Oh, right, I write about mental health…
The pause in my posting, which has mostly been dominated by dogs of late, has given me some time to reflect on the platform I swore I wouldn’t give up on like I have with Medium, Blogger, and the various iterations of my personal website. Substack has changed significantly in the seemingly short time I’ve used the platform. Long-form posts, though not entirely absent, have in large part been replaced by video reals, photos, and short notes. It’s almost as though Substack is trying to brand itself as an everything app, but for writers? It’s very confusing. What’s worse, AI generated content has started popping up, and may in fact be prevalent. On a platform where I once felt my voice could be heard and I could openly discuss my mental illness in the hopes of shattering stigma, I’ve started feeling like just another content creator. Substack, in short, is starting to feel like a hustle. For this reason, among others, I’ve decided to turn pause paid subscriptions to my publication.

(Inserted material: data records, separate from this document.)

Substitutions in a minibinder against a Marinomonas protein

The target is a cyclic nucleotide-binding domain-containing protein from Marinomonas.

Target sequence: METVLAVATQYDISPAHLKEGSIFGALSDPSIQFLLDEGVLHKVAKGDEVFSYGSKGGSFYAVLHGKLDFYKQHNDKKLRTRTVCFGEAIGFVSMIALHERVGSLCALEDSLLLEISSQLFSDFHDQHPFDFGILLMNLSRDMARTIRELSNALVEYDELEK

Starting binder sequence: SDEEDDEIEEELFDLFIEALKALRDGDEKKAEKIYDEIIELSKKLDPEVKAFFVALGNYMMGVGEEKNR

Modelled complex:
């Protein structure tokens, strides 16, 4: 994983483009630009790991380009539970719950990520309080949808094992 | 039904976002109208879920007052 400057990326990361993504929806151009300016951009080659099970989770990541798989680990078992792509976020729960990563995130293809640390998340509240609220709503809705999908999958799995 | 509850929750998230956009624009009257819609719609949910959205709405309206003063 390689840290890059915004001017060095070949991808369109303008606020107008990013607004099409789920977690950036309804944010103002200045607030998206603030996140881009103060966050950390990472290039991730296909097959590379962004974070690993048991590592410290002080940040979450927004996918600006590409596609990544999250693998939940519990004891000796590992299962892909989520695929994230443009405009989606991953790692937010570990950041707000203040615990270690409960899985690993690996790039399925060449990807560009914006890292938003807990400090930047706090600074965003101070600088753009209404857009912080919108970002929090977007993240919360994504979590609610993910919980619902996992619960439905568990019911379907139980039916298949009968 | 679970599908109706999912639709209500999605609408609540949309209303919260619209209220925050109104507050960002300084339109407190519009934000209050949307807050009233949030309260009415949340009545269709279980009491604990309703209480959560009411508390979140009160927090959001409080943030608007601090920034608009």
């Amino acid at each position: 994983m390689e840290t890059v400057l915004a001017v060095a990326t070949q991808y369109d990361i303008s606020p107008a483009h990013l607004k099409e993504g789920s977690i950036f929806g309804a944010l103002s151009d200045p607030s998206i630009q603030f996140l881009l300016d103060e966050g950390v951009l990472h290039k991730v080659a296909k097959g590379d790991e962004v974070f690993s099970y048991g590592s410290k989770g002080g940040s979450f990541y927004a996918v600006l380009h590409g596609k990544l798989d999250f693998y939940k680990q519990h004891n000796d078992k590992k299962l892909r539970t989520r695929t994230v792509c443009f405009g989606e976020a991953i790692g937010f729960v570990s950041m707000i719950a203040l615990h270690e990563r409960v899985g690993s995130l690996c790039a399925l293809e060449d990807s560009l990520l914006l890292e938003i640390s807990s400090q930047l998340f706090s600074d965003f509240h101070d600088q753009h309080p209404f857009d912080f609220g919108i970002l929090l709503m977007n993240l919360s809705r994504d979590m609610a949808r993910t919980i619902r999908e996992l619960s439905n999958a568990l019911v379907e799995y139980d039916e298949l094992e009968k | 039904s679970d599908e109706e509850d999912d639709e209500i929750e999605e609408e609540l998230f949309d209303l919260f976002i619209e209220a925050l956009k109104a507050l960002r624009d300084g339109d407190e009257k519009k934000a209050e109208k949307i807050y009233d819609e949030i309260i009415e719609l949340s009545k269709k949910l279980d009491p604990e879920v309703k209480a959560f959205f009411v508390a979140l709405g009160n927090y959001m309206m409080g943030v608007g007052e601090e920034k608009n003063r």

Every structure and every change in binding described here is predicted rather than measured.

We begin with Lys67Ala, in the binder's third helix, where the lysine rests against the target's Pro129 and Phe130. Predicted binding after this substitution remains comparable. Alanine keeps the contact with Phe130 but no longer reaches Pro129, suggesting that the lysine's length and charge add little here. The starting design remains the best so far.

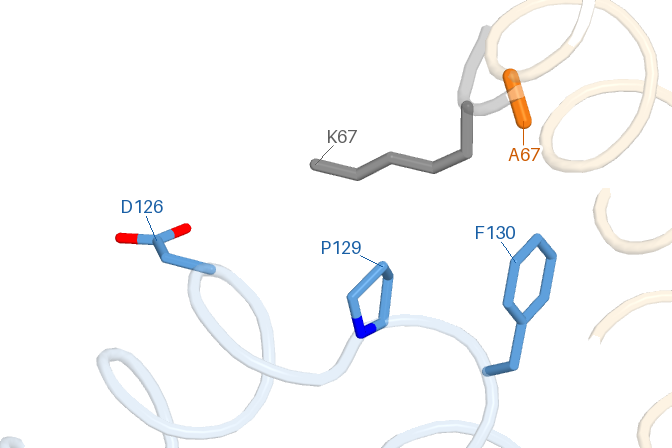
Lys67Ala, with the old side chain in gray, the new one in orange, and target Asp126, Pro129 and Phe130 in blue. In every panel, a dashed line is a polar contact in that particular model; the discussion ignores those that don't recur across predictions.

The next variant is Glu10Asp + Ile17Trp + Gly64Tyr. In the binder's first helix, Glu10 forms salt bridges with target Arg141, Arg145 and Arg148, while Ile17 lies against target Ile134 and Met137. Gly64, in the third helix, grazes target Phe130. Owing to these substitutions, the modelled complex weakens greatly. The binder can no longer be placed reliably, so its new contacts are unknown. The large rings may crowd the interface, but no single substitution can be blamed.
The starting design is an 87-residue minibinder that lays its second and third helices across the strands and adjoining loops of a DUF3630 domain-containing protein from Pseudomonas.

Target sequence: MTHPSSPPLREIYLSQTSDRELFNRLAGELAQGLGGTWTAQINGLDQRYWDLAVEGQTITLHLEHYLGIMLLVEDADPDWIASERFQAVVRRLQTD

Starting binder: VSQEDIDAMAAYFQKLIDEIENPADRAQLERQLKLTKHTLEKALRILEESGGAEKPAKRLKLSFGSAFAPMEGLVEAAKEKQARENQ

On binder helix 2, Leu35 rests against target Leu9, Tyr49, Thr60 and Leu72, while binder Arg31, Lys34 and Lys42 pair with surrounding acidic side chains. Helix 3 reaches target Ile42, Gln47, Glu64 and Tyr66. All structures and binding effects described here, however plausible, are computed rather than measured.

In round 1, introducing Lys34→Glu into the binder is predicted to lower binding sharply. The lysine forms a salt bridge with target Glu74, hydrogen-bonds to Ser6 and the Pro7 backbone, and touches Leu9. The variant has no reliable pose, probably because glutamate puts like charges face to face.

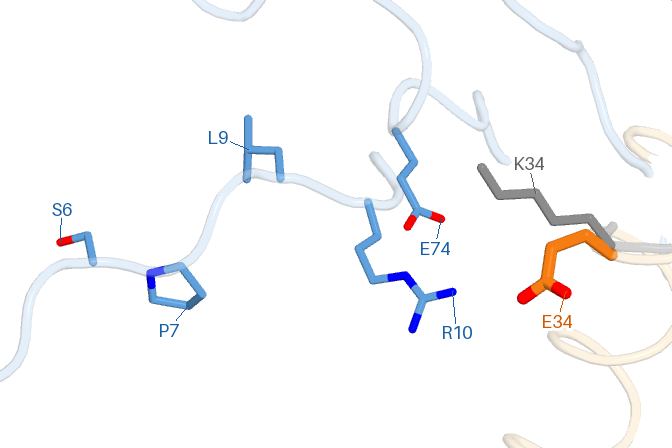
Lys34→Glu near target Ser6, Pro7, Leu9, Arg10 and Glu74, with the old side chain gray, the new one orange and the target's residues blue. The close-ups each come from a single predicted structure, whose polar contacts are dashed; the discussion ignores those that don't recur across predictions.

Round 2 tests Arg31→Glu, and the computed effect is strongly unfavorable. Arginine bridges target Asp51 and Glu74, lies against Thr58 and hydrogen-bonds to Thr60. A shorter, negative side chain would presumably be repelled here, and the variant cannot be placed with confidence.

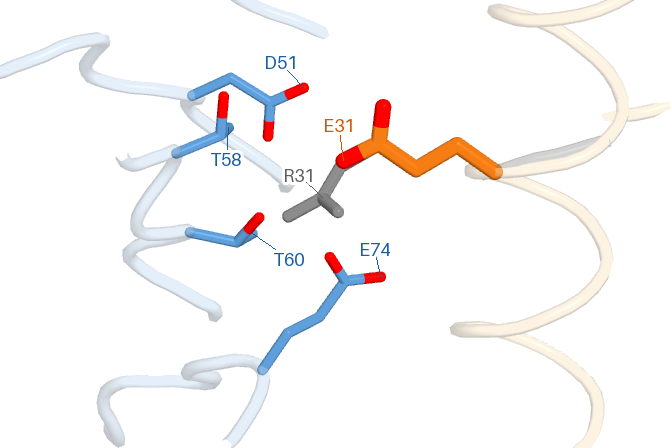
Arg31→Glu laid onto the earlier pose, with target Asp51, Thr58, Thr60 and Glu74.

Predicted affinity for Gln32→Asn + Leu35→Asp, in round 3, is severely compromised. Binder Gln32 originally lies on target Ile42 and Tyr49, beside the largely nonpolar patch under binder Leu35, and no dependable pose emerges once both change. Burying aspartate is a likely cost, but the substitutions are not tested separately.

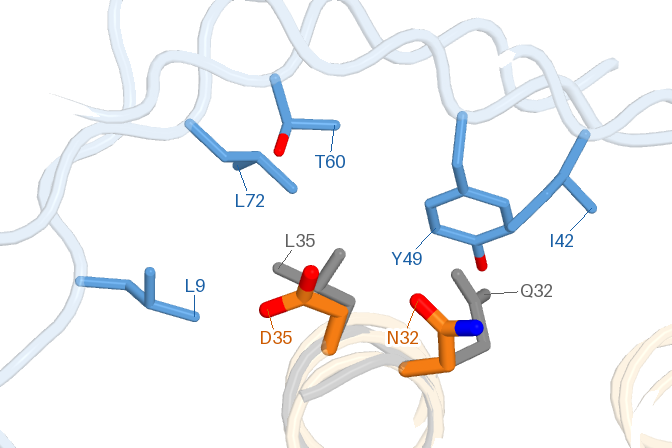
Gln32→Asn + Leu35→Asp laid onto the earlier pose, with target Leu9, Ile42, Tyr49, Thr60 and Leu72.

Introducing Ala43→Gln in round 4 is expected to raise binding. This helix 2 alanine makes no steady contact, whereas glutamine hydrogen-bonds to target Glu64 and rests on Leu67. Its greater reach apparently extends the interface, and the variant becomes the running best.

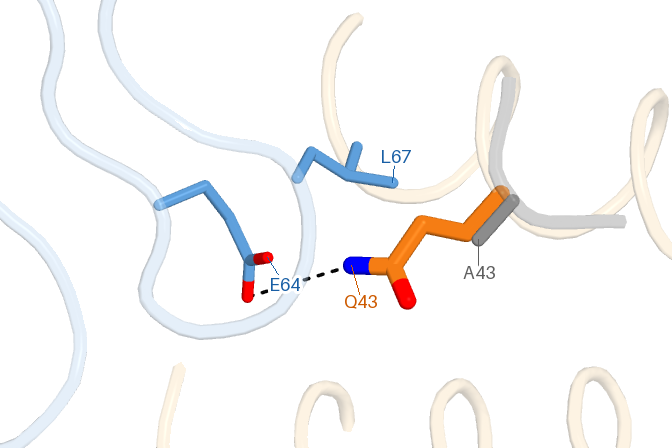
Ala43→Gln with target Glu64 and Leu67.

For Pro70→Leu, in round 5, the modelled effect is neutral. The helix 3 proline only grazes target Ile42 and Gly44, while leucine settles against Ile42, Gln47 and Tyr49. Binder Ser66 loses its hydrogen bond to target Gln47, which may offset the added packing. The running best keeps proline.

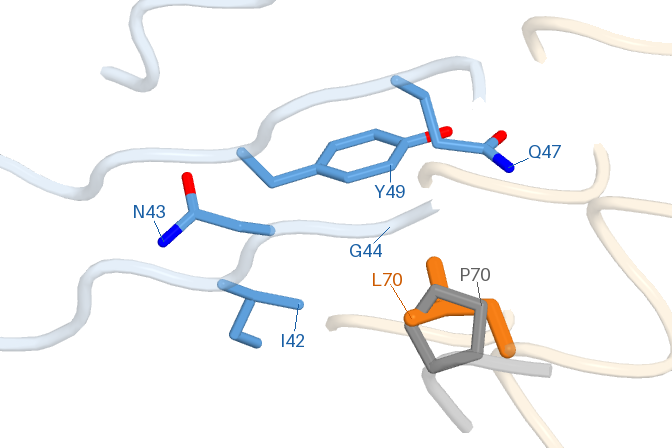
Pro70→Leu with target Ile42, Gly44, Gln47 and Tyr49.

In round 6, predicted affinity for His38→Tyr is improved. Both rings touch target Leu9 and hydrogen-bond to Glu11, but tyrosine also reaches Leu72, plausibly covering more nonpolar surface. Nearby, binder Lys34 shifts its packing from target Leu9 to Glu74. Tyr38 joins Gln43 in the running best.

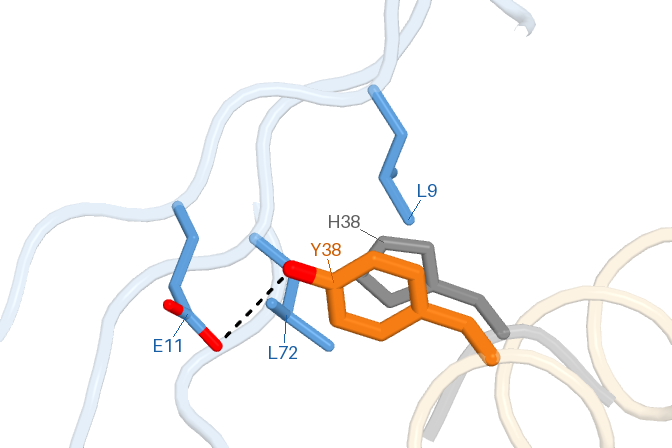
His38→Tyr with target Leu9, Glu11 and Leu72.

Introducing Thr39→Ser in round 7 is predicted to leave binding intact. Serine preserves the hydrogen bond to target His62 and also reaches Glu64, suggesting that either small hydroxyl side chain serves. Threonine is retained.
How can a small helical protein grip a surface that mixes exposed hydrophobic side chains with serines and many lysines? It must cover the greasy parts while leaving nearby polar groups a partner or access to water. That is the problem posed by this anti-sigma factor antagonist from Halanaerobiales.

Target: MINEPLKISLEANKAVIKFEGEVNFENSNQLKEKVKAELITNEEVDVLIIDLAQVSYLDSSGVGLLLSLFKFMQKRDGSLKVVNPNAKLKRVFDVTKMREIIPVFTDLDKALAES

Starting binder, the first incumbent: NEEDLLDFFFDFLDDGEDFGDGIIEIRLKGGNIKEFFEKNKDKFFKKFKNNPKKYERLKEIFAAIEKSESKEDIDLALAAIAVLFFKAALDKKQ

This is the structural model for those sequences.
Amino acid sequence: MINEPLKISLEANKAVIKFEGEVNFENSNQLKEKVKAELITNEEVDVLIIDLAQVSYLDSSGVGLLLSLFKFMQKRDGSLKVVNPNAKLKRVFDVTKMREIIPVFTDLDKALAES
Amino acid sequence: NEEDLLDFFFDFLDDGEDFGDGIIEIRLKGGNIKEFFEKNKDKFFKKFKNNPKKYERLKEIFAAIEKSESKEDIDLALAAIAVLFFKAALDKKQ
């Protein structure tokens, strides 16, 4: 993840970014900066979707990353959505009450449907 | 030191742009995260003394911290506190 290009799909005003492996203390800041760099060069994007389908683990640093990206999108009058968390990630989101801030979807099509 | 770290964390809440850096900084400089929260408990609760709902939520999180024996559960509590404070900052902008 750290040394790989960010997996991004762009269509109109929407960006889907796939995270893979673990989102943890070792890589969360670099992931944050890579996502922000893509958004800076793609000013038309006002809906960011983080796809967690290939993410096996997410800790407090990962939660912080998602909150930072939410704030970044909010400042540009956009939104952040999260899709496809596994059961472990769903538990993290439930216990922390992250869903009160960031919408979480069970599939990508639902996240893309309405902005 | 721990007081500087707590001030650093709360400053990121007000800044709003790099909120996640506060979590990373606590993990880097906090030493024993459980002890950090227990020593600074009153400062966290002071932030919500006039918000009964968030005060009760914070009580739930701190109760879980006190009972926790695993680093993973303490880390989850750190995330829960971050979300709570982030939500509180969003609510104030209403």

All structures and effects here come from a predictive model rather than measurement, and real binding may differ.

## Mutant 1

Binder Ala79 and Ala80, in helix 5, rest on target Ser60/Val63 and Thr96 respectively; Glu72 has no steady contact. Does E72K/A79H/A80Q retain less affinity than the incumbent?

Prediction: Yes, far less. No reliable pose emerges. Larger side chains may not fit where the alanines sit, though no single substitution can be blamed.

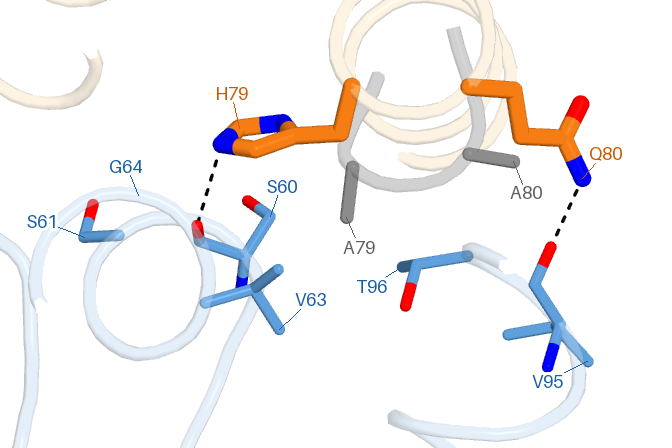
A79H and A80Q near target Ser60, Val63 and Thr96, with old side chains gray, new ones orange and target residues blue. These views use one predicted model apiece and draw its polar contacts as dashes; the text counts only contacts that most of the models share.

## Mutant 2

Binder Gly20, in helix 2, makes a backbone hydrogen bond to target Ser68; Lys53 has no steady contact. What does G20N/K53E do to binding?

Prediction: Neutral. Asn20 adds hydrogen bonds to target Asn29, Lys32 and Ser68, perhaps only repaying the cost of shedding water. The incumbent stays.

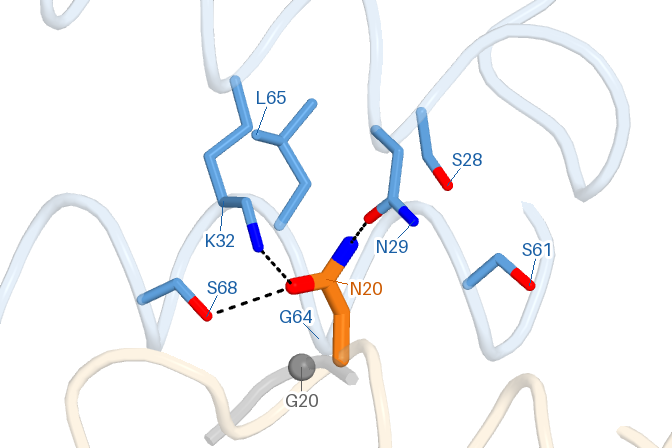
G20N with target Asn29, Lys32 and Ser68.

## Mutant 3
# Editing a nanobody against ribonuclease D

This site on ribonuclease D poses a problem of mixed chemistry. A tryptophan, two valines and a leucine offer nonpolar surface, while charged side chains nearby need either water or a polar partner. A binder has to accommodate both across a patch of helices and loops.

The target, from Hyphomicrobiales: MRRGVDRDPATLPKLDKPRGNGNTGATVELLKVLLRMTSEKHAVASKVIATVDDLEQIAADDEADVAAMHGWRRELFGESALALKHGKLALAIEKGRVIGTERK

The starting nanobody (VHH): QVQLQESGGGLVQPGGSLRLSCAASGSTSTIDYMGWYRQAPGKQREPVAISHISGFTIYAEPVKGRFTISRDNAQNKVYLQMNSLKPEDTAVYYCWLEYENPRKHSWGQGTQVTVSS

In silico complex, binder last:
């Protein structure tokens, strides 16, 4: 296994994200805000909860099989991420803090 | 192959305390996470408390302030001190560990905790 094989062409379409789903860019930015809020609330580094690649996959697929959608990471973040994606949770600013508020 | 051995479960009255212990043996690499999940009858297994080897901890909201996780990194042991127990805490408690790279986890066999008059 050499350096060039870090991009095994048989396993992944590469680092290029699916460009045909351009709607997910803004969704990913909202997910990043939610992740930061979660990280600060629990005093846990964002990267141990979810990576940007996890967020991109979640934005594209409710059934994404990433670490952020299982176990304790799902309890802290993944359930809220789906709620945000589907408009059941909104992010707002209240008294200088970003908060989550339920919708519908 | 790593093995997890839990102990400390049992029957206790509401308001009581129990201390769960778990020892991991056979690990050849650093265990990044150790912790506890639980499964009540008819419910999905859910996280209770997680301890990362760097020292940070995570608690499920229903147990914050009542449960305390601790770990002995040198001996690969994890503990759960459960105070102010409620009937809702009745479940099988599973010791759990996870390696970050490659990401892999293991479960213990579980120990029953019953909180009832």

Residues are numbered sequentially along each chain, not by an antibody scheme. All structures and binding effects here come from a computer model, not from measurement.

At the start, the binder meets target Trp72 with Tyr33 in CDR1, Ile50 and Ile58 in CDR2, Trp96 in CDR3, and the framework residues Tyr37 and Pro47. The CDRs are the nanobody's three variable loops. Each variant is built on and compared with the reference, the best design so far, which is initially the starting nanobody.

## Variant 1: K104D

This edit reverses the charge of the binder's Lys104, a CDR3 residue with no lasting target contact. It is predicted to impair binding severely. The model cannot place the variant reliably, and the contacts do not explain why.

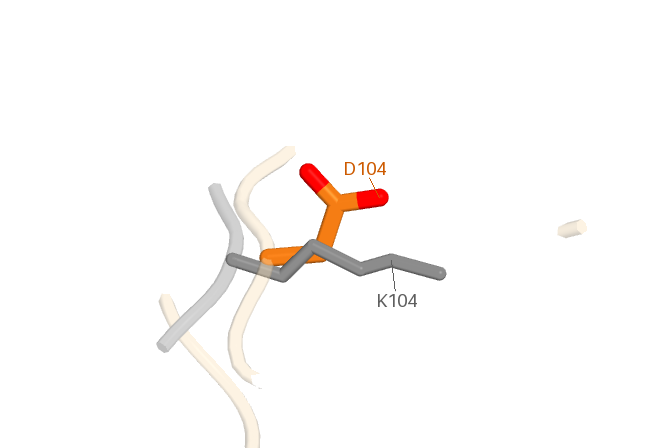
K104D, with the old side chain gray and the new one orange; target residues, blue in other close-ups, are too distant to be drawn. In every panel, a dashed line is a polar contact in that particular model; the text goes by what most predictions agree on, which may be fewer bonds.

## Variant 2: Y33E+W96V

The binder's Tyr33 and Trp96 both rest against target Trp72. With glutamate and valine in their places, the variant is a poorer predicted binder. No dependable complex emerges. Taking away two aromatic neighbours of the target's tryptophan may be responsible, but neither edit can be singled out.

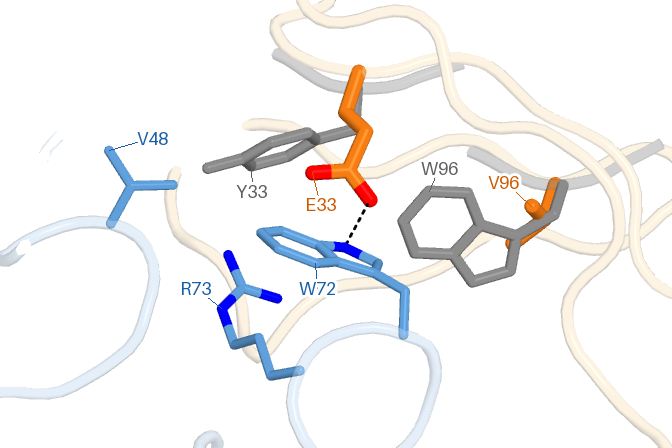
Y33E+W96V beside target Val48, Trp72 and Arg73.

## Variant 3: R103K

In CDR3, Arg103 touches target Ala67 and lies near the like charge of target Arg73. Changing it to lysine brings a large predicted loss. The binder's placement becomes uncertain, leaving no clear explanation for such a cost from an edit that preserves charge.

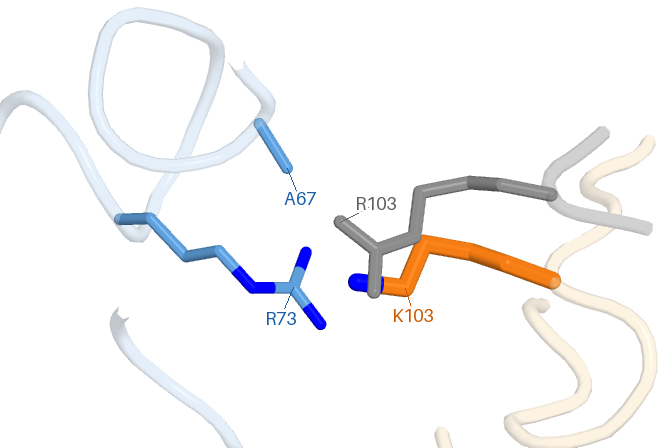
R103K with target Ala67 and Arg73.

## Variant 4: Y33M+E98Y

Honestly, if you’d like to throw any money my way, do it through my Buy Me A Coffee page, where I fundraise to feed shelter dogs, and work towards building an animal refuge. I’m not giving up on Substack, for all its faults I still find much of interest and value here. My posting may have slowed, but I’ll do my best to share as many stories as time, energy, and pain permit. Stories of mental health, of navigating the many pitfalls of the medical system, of travel through an America that is in many ways unrecognizable to today’s terrors, and of course, lots and lots of dog posts.
Thank you for reading my Adventures in Antidepressants (and Dogs.) If you’re enjoying these posts and would like to read more, please share this or any other post, like and comment to help game the algorithm, and please subscribe for free. Every interaction makes me feel seen, validated, and encouraged, and hopefully helps break the stigma surrounding mental illness. Thank you for all your support and encouragement so far.
Thank you for sharing this; I found it helpful (the part about physiotherapy). FYI, you are not ugly. 🙂
puppppppiiiiiieeessssss! (Gill, please explain your hair.)
I didn't realize that you were suffering from such intense pain as of late, my friend. I'm sorry. I hope that the health-care system there supports you quickly and efficiently and that you feel your needs are being met and that you are being heard.
Love to you. And I love your writing always (and you). I hope to come visit sometime sooooon!